Constata-se que, de modo geral, os rapazes sofrem mais bullying do que as raparigas e que os imigrantes ou jovens com antecedentes migratórios estão mais expostos do que os nativos. A gravidade do fenómeno aumenta quando os rapazes pertencem a famílias com maior poder económico.

Segundo os investigadores, uma das explicações apontadas é que famílias com maior renda têm maior capacidade de detetar e denunciar incidentes, o que favorece a identificação de casos. A associação entre imigração e riqueza pode refletir a oposição a estereótipos que associam imigrantes à pobreza.

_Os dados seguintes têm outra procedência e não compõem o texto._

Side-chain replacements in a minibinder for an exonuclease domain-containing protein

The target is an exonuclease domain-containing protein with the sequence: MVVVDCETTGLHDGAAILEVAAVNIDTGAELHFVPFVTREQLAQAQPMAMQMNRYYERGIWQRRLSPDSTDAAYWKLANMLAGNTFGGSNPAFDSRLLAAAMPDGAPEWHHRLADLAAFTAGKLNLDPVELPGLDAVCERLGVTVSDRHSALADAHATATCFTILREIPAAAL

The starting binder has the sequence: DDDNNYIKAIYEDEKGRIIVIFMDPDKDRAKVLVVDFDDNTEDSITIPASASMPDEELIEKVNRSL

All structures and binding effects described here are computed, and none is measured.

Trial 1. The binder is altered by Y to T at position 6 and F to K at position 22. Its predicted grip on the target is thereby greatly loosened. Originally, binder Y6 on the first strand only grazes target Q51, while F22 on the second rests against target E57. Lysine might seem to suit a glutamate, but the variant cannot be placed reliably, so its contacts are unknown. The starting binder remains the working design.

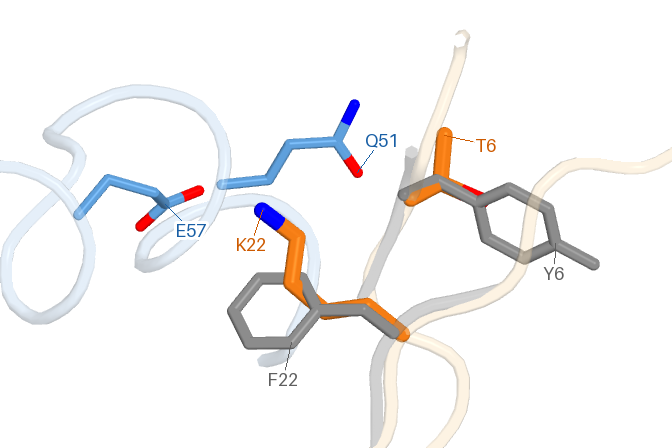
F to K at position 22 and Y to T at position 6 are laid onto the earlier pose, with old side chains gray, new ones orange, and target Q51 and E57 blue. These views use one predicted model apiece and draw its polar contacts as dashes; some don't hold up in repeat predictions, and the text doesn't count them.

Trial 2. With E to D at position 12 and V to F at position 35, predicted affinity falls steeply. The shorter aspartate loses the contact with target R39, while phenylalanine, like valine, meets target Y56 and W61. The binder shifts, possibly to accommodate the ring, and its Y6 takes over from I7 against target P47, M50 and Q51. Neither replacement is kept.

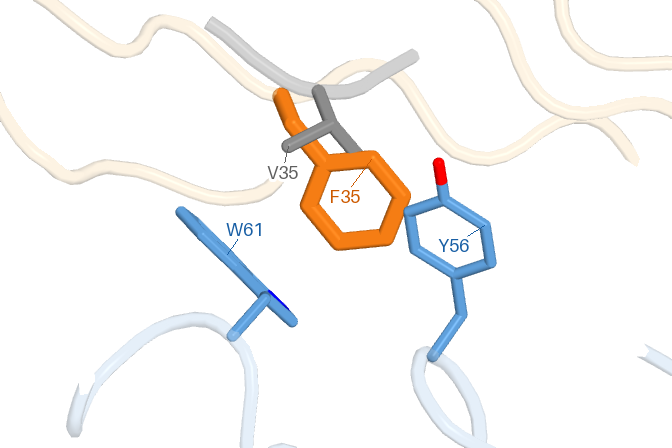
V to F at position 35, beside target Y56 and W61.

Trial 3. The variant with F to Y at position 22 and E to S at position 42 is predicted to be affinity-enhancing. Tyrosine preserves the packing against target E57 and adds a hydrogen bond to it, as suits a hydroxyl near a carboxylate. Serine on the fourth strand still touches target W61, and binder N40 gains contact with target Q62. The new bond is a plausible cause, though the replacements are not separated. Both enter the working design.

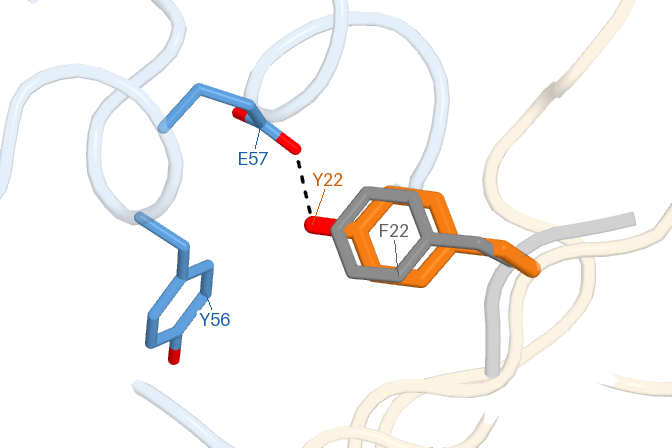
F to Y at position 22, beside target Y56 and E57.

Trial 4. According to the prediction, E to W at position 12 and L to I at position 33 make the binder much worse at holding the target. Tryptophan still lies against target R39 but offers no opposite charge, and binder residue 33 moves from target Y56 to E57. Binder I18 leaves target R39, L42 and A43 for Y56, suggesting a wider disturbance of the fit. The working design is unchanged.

Tendências internacionais e medidas

O relatório cita ainda fatores de risco como diferenças físicas, deficiência ou orientação sexual, além da pertença a minorias. A escola frequentada também influencia o risco, pois maior estranheza socioeconómica aumenta a probabilidade de bullying.

A OCDE indica que, globalmente, a maioria dos estudantes já enfrentou situações que podem ser consideradas bullying, embora apenas uma minoria tenha consequências graves. O ambiente familiar e a integração em grupos de apoio são apontados como fatores protetores.

No conjunto, Portugal é referido com medidas como cursos online para profissionais da educação e a rede Escola Sem Bullying | Escola Sem Violência. O Ministério da Educação também criou uma plataforma com recursos para formação de formadores.

Consultas e variações entre países

A OCDE avança que, após um recuo entre 2018 e 2022, a intensidade média do bullying voltou a subir em 2022. A explicação apontada prende-se com o impacto da Covid-19, que levou ao isolamento e ao fecho de escolas.

Entre os casos internacionais, a Coreia do Sul e o Japão registaram quedas constantes entre 2015 e 2022. Em contrapartida, a Dinamarca mostrou um aumento moderado do índice de bullying no mesmo período, contrariando a tendência global.